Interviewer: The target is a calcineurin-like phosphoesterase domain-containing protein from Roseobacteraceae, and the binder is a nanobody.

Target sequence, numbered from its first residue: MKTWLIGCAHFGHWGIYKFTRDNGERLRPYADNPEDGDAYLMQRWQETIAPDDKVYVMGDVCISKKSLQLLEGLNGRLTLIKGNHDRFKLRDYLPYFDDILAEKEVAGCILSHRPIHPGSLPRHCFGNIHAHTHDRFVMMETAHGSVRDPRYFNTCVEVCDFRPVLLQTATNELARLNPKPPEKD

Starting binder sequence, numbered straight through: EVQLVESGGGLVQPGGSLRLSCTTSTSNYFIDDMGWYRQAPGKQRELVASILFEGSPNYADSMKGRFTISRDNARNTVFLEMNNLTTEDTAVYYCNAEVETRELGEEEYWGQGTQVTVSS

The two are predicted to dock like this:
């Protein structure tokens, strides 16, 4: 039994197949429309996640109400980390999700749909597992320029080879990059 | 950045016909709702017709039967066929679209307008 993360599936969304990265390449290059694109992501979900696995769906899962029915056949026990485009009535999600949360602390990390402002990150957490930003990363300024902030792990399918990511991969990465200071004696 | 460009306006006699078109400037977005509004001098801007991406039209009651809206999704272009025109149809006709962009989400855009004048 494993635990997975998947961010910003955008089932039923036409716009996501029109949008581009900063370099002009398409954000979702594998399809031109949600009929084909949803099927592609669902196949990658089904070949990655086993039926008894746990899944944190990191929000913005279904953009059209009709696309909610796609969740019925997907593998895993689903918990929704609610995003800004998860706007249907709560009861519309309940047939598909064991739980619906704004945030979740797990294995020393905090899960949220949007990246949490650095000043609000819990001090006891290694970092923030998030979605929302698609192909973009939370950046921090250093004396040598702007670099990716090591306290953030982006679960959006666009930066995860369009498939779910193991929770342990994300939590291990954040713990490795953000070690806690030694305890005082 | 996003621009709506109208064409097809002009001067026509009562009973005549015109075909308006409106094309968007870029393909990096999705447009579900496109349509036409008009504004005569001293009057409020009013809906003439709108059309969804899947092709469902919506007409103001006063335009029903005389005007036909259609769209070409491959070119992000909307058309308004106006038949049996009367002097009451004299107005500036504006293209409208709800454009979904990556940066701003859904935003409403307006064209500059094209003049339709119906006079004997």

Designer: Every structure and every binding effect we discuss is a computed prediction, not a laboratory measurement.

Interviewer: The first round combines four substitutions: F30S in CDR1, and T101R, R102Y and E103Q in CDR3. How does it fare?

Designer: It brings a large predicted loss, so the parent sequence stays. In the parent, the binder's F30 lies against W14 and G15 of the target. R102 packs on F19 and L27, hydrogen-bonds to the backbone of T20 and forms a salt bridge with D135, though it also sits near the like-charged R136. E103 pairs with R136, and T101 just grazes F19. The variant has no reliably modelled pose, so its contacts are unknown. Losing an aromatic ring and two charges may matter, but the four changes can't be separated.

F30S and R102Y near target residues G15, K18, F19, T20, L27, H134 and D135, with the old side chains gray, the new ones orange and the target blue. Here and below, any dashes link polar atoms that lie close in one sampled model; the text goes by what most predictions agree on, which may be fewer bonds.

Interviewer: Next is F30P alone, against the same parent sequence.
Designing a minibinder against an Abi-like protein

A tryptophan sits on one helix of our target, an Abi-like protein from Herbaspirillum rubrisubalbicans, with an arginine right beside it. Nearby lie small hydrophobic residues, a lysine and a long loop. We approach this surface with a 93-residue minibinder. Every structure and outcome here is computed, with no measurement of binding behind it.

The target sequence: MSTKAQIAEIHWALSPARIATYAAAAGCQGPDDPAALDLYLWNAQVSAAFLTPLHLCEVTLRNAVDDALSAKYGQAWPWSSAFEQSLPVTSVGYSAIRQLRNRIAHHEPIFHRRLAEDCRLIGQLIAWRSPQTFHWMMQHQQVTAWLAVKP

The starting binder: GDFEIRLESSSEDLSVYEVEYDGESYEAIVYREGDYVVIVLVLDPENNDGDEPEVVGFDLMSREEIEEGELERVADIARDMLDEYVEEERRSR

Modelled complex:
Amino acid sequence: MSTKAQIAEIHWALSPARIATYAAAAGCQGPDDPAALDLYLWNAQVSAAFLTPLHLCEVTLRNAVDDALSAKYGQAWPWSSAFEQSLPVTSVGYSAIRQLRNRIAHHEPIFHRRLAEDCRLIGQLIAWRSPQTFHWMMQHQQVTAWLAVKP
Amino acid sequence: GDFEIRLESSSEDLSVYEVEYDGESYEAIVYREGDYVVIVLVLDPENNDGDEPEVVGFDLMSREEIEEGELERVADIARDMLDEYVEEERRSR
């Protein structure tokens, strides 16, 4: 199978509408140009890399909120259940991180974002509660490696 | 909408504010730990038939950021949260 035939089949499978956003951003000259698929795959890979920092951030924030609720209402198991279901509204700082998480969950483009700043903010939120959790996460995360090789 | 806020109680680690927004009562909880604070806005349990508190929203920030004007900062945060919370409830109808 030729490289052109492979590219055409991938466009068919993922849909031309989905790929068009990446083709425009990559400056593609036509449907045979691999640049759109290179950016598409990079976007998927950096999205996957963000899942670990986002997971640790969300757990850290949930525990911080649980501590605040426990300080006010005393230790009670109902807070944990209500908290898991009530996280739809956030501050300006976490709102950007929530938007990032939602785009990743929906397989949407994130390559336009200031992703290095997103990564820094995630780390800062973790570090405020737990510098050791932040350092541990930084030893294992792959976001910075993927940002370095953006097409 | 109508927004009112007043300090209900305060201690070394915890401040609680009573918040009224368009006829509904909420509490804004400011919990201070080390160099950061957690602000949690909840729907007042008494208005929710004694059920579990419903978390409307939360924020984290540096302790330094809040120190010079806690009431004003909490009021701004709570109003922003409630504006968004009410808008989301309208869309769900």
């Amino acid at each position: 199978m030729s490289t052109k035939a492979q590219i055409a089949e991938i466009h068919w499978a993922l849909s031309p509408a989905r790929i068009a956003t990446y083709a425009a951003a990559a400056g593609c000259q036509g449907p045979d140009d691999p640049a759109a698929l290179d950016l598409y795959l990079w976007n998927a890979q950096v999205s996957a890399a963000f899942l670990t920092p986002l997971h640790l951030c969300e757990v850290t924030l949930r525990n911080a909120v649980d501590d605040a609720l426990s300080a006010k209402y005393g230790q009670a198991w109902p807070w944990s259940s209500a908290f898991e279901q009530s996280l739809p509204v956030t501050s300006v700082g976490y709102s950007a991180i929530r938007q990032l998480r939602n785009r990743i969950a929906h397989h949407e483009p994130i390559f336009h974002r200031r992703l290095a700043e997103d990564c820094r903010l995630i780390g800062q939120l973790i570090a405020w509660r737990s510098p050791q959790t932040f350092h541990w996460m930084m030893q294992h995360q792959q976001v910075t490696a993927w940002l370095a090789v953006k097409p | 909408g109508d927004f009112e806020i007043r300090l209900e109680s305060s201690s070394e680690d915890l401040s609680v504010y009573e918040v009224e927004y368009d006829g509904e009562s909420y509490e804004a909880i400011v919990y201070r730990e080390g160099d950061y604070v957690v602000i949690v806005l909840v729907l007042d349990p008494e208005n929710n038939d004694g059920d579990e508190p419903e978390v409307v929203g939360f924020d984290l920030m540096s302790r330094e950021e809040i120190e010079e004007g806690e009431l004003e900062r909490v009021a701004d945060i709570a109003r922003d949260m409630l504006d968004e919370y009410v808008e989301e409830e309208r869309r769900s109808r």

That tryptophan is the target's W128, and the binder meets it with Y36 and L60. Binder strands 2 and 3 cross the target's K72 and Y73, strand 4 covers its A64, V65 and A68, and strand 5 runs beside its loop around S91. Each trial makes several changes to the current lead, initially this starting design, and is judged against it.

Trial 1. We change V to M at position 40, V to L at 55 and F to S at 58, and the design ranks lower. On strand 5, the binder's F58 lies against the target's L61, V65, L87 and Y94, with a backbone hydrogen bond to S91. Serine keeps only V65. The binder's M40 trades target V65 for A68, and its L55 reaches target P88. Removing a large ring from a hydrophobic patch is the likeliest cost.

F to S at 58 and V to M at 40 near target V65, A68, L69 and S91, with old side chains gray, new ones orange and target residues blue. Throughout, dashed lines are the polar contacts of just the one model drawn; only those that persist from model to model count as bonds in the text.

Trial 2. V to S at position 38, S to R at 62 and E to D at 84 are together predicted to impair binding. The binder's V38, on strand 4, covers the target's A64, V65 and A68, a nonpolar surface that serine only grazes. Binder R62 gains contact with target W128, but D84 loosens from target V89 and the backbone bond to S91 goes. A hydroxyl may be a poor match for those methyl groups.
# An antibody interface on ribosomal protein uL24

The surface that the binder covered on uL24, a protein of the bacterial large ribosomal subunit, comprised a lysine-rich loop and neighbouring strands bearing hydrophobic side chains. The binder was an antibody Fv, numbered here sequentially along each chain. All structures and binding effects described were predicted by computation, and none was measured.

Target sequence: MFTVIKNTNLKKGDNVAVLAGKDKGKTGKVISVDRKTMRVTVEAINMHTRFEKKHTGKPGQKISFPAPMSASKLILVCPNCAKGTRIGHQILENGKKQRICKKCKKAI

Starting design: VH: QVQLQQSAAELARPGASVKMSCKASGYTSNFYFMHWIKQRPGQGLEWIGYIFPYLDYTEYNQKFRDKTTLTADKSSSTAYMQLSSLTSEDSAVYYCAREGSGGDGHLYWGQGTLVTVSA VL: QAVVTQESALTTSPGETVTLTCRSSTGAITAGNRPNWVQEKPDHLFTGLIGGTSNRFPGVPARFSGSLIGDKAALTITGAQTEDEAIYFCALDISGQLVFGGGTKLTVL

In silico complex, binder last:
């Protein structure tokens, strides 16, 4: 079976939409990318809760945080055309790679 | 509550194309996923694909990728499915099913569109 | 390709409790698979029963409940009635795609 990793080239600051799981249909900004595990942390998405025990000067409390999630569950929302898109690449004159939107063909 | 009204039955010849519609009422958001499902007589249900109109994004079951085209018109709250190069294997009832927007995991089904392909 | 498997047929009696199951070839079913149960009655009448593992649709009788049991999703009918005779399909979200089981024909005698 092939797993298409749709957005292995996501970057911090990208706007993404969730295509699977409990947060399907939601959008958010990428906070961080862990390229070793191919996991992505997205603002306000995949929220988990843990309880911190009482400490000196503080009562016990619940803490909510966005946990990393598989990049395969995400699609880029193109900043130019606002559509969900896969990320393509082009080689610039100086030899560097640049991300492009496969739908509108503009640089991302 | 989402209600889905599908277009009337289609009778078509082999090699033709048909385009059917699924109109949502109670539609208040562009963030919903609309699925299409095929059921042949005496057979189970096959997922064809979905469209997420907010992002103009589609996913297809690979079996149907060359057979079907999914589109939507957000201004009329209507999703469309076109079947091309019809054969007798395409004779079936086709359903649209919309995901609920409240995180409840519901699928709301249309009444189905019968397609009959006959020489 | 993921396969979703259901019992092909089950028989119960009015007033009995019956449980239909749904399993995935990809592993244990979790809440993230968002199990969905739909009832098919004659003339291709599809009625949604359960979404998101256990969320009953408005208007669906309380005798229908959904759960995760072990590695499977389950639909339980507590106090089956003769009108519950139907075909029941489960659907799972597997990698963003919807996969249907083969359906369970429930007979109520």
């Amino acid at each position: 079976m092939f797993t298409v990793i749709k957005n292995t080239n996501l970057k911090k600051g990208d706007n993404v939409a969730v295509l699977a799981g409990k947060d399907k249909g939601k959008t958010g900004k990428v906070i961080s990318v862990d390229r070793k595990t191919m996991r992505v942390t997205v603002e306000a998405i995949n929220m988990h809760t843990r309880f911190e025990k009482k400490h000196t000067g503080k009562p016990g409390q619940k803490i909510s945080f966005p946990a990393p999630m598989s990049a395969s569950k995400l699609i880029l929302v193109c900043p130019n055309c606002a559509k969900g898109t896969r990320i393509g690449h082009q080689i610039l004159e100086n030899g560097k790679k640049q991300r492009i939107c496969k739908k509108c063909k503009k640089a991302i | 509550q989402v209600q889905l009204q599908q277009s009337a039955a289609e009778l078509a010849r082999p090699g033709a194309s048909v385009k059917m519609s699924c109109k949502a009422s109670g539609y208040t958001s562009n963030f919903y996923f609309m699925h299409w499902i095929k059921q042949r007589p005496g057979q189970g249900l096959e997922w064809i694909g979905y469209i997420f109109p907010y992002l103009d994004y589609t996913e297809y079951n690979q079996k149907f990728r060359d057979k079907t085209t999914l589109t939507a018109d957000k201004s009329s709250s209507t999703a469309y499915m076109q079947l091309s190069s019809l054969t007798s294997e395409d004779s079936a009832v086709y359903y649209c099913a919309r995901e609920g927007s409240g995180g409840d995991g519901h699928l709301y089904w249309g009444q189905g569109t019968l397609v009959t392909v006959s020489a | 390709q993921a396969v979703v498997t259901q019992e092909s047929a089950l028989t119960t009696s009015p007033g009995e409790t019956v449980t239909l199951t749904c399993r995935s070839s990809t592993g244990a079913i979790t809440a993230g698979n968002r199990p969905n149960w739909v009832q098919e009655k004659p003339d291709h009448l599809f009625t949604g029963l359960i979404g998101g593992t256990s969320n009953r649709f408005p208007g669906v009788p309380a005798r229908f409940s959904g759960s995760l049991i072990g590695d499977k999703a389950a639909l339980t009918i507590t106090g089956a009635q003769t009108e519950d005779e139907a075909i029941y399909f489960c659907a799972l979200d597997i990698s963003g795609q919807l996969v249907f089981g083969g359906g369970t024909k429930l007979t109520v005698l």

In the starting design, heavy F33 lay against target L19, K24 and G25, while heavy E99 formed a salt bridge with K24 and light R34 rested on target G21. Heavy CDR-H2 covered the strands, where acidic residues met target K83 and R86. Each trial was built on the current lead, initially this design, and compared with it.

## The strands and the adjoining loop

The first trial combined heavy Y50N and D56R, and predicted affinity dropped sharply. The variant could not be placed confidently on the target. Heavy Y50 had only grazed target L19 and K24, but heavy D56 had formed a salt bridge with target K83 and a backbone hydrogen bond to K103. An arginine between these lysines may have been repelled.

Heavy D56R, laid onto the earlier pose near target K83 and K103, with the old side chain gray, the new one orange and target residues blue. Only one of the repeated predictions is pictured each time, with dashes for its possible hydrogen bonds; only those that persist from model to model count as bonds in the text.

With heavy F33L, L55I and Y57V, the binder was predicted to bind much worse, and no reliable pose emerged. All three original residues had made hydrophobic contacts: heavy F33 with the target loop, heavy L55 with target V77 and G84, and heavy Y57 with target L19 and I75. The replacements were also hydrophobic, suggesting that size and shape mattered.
- - - - -
* PROBLEM TO SOLVE *
The lines needed are the ones from the first line of the entries through the line that contains "The two are", given again without any change.

* RESPONSE TO THIS EXERCISE *
Interviewer: The target is a calcineurin-like phosphoesterase domain-containing protein from Roseobacteraceae, and the binder is a nanobody.

Target sequence, numbered from its first residue: MKTWLIGCAHFGHWGIYKFTRDNGERLRPYADNPEDGDAYLMQRWQETIAPDDKVYVMGDVCISKKSLQLLEGLNGRLTLIKGNHDRFKLRDYLPYFDDILAEKEVAGCILSHRPIHPGSLPRHCFGNIHAHTHDRFVMMETAHGSVRDPRYFNTCVEVCDFRPVLLQTATNELARLNPKPPEKD

Starting binder sequence, numbered straight through: EVQLVESGGGLVQPGGSLRLSCTTSTSNYFIDDMGWYRQAPGKQRELVASILFEGSPNYADSMKGRFTISRDNARNTVFLEMNNLTTEDTAVYYCNAEVETRELGEEEYWGQGTQVTVSS

The two are predicted to dock like this:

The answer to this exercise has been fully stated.